His 2,300-day prophecy, which predicted the cleansing of the sanctuary, spans the longest prophetic time period in the Bible. (In Bible prophecy, prophetic days equal literal years.) Beginning in 457 BC and ending in AD 1844, it also included the 70-week prophecy of Daniel 9:25–27, which exactly pinpointed the years of Christ’s ministry and death as the sacrificial Messiah.
But it wasn’t until the Great Advent Awakening in 1833 that a clearer understanding of the 2,300-day prophecy was presented to the Christian world. This awakening revived interest in Bible prophecy and the imminent return of Jesus. It spawned the Advent movement of people proclaiming the first angel’s message of Revelation 14:7: “Fear God and give glory to Him, for the hour of His judgment is come.”
Is it a coincidence that the meaning of Laodicea, the last church counseled by the “True Witness,” means “a people judged”?
In 1844, serious Bible students who compared the sequence of prophecies in Daniel 7 and 8 found an amazing link. The judgment referred to in Daniel 7 and the cleansing of the sanctuary mentioned in Daniel 8 were the same event! In addition, the event was taking place in heaven, not on earth! No wonder Jesus hadn’t appeared in the clouds to take His people home! Instead, He had entered the Most Holy Place of the heavenly sanctuary to begin the closing phase of the plan of salvation. This was a new idea to 19th century Christians who thought that the sanctuary’s significance had come to an end when Christ died in AD 31.
But back to the larger question, why is this message so significant that Satan tried to obscure it by floods of bogus information when it was first written in the 6th century BC and then again in the mid-19th century AD when its ancient prophecies were unlocked and proclaimed?

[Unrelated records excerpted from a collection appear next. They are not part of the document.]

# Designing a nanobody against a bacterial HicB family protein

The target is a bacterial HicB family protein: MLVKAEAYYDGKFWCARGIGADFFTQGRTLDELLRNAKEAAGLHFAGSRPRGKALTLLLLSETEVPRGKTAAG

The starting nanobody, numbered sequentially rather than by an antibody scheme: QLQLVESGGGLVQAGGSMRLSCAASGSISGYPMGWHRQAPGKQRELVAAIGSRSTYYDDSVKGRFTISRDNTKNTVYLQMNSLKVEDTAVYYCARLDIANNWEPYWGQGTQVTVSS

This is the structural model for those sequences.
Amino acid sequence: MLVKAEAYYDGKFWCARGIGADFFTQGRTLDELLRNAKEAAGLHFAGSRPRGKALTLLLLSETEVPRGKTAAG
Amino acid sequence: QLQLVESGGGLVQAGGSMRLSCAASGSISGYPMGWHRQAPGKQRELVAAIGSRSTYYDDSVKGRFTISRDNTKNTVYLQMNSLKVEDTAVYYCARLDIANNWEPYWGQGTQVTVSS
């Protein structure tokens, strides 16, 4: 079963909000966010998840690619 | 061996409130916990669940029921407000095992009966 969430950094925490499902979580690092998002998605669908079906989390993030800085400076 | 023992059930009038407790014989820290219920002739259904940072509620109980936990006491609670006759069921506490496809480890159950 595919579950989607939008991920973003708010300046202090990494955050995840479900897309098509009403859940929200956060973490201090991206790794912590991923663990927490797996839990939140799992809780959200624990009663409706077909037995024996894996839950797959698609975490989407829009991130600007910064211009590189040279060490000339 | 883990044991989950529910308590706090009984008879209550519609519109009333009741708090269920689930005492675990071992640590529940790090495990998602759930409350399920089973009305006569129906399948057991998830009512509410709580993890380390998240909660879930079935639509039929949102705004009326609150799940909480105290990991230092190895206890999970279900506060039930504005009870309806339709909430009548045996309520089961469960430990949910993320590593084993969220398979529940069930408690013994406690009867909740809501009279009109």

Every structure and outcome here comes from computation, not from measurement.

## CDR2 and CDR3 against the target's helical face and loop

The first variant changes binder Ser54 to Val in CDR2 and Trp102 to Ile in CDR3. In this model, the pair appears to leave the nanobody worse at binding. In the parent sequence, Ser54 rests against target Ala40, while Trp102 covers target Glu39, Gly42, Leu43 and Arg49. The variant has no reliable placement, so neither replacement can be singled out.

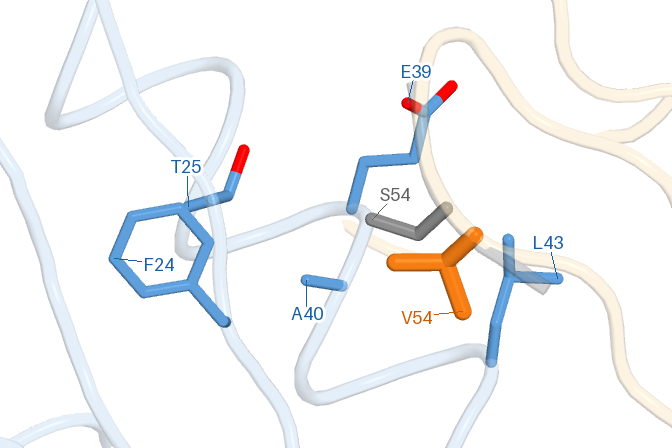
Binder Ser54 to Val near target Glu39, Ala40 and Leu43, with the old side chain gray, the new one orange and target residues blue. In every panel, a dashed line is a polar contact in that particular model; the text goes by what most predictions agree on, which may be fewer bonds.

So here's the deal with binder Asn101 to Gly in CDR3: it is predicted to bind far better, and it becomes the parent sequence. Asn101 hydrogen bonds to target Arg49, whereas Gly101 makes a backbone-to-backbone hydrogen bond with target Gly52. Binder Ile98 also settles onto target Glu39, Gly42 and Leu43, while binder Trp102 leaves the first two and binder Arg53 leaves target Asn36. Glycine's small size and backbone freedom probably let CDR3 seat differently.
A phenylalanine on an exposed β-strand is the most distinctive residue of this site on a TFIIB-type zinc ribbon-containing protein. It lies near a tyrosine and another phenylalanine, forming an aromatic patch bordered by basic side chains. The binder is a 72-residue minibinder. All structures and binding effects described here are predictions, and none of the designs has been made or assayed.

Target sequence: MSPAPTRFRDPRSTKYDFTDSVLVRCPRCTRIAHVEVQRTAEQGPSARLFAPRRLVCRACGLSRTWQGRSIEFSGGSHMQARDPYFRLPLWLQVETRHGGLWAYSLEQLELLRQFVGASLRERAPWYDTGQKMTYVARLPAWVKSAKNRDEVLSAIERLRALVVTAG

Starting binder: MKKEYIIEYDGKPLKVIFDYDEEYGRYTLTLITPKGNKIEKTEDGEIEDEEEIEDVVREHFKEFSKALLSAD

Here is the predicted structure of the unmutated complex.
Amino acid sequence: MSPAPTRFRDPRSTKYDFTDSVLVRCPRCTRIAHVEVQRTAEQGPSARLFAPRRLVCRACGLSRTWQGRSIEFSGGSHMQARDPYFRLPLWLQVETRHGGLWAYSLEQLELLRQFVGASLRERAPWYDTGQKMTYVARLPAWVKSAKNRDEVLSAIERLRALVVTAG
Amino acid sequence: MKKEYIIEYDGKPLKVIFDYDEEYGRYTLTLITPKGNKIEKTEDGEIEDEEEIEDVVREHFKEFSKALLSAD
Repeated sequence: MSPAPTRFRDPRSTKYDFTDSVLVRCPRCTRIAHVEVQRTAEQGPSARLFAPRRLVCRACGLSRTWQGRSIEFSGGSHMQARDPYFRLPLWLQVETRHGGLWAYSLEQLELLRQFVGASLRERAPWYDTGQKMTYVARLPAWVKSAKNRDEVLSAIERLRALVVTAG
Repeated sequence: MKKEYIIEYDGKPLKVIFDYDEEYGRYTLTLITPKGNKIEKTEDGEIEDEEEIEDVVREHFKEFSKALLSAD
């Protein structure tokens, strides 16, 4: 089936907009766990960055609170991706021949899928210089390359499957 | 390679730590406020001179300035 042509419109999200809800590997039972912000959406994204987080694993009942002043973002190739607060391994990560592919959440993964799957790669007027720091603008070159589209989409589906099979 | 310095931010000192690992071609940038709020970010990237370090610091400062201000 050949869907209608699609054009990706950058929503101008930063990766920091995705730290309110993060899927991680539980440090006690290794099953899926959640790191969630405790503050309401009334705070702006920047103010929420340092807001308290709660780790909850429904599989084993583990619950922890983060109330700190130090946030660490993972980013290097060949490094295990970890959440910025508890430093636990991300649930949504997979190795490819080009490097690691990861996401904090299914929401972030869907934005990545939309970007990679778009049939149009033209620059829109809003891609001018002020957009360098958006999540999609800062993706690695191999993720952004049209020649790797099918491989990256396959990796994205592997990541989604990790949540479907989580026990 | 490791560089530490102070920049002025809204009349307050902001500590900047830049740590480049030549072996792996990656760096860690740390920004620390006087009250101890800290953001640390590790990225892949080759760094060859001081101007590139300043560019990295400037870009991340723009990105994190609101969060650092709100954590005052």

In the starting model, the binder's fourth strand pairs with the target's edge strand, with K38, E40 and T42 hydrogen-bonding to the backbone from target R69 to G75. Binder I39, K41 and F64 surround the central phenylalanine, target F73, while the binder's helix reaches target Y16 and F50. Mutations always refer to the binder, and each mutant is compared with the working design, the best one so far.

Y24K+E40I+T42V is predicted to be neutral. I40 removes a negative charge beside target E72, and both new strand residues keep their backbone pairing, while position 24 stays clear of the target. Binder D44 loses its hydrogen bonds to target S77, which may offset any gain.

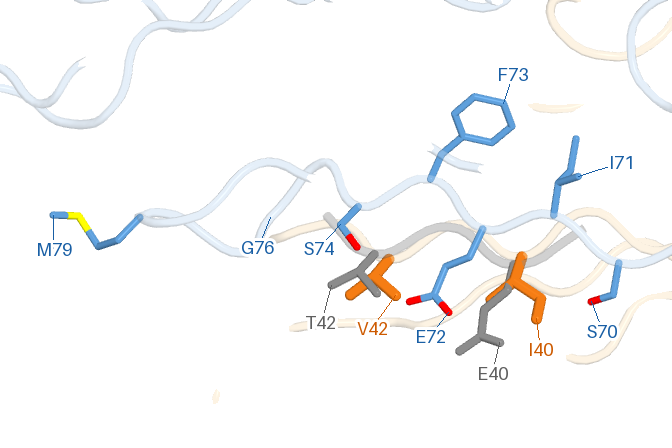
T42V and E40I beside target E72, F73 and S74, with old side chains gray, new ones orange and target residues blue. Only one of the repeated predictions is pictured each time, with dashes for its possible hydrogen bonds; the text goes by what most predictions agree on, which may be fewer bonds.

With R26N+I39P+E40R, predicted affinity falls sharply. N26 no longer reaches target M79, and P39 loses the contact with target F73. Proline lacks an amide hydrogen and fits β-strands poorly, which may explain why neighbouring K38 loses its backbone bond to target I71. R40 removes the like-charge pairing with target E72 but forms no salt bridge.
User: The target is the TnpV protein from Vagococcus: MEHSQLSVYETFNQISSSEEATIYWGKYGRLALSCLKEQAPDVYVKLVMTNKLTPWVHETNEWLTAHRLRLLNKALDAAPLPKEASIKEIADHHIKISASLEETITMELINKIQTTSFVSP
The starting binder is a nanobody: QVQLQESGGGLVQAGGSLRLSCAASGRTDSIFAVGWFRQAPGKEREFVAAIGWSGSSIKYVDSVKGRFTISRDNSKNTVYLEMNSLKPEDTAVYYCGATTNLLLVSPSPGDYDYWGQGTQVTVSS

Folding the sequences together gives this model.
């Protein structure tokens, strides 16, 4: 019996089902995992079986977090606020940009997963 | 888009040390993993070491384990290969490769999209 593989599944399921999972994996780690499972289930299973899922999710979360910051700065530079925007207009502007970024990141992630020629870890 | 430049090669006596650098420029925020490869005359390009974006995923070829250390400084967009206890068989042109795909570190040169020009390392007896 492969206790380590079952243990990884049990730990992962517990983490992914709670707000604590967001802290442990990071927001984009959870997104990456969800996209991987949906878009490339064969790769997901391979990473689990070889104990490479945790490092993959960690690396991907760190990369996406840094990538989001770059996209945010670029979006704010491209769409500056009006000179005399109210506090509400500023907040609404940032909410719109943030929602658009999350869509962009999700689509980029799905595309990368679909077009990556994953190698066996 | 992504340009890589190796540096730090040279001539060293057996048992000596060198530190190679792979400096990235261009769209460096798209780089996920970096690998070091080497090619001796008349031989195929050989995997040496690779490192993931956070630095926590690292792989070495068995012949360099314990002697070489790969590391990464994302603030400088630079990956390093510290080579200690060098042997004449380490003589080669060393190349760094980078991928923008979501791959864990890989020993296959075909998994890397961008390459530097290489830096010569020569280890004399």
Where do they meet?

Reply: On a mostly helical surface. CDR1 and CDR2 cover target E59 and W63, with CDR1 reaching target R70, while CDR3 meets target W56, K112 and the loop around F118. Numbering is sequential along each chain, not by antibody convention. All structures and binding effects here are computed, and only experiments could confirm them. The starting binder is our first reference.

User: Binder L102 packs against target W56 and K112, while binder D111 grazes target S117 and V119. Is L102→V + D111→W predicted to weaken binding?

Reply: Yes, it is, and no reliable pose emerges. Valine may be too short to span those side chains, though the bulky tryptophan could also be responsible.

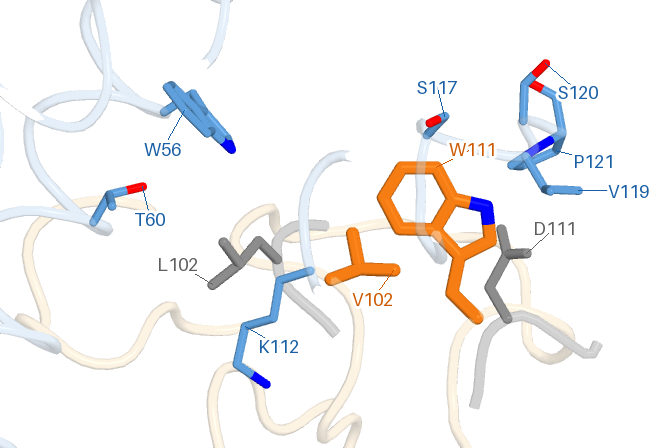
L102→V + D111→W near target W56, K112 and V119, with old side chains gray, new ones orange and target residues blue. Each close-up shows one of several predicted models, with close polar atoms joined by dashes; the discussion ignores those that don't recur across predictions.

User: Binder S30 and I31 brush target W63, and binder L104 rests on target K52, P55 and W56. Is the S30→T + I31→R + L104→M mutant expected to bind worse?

A yearly ritual during the Jewish sanctuary service depicted Satan’s eventual doom.
Once a year during the Jewish sanctuary service, a symbolic enactment of the judgment of Satan, the instigator of evil, took place. On the Day of Atonement, after the sanctuary had been cleansed from the year’s sacrifices for sin and the people who had confessed and forsaken their sin had been declared clean, the confessed sins were placed on the head of the scape goat as the originator of all evil. Then the scapegoat was taken into the wilderness and abandoned, depicting Satan’s 1,000 years of solitary confinement on this earth before his evil regime is ended. Rev. 20:1–3.

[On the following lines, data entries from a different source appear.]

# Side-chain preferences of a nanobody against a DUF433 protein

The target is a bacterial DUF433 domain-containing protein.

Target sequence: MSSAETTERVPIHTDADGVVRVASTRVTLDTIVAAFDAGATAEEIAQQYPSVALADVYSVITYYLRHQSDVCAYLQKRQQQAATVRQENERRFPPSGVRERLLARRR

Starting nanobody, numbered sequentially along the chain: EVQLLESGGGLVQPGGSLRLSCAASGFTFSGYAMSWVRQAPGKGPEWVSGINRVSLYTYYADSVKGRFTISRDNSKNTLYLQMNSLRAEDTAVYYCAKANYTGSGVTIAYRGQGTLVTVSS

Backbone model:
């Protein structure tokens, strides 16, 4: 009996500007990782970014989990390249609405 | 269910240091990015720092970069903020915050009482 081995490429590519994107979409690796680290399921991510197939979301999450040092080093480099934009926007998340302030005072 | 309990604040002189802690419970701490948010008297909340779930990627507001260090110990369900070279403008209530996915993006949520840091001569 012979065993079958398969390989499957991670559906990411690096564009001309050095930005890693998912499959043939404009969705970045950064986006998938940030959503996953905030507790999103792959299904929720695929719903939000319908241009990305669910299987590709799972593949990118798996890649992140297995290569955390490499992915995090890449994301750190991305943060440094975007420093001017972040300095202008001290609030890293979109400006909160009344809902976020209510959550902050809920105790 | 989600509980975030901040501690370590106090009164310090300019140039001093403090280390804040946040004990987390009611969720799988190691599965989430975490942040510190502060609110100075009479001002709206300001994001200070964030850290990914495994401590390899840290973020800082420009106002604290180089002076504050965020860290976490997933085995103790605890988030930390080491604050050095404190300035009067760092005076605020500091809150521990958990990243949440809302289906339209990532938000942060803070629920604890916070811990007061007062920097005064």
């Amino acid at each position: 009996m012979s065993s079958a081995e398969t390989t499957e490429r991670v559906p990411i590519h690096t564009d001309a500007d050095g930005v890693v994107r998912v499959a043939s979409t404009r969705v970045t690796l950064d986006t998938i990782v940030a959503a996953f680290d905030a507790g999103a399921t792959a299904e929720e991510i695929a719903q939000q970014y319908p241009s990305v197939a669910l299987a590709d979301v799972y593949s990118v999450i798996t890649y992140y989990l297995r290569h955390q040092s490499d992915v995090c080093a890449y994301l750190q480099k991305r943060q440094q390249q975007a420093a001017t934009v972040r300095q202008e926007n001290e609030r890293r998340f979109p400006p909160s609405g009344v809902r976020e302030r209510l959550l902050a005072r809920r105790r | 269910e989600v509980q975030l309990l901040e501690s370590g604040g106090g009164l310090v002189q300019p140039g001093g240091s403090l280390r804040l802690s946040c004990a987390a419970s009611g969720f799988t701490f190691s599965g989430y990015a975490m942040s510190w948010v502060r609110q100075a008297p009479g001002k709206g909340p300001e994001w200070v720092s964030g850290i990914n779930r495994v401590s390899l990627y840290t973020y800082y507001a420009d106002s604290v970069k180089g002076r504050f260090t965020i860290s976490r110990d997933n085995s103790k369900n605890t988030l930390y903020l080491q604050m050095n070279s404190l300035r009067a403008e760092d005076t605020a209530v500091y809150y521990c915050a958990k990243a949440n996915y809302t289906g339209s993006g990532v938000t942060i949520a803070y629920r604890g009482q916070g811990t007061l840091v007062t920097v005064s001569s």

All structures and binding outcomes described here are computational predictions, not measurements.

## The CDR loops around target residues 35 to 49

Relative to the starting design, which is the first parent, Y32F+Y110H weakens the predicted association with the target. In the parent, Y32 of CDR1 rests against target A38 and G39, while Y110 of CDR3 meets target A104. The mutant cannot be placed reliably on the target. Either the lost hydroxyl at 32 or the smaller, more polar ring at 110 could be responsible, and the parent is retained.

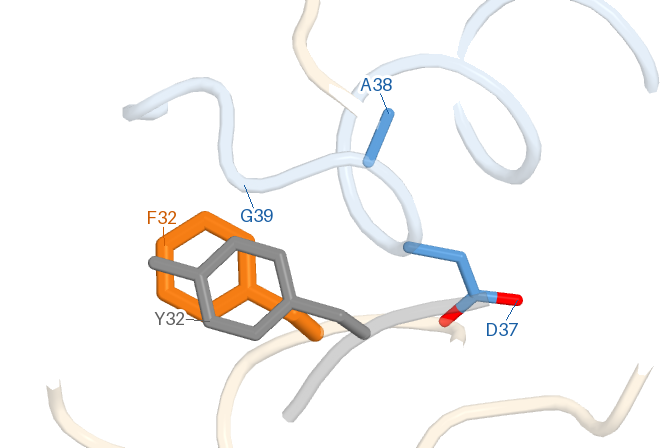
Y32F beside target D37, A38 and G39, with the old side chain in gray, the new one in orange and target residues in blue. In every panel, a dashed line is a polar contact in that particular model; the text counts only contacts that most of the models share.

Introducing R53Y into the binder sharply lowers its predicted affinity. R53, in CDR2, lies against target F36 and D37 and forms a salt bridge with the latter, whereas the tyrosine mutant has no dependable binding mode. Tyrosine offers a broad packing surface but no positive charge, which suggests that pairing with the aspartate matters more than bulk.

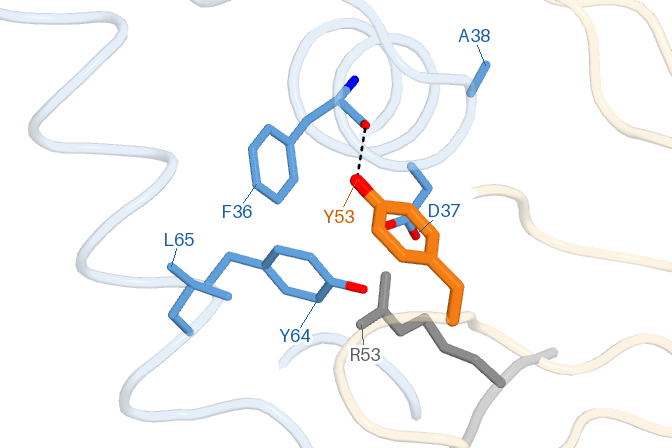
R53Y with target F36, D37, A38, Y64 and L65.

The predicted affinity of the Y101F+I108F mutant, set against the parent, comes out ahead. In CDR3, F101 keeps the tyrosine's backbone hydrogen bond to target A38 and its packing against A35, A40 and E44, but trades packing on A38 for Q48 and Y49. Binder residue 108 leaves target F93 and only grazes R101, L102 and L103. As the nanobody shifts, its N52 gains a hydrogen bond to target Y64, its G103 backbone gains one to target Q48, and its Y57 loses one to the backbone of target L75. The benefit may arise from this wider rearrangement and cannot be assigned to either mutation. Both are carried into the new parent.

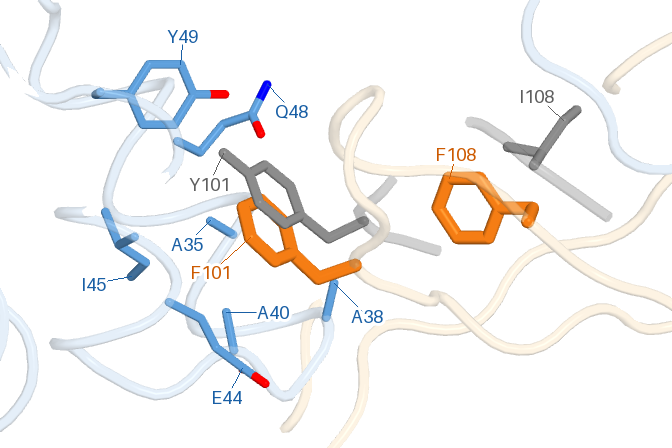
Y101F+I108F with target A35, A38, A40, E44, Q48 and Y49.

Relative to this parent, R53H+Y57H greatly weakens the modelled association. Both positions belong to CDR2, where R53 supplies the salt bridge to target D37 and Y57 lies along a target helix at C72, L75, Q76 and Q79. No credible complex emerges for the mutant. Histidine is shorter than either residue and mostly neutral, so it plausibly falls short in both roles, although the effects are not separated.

But, according to the Bible, the devil has one more trick up his sleeve. After the 1,000 years are over, the wicked are resurrected to stand before God for their sinful deeds. Satan deceives them into rushing the city with him in a last desperate attempt to overthrow God’s government. It’s a hopeless idea, but Satan convinces the whole host of evil beings to give it their best shot. Rev. 20:5–9.
What’s the takeaway for us today? If the devil can obscure your understanding of the sanctuary message by any means, so that you are not afflicting your soul and putting away your sins, he can add you to his list of pawns outside the Holy City.
Don’t let Satan cheat you out of your place in God’s kingdom and don’t let him exploit you in his last desperate war against heaven.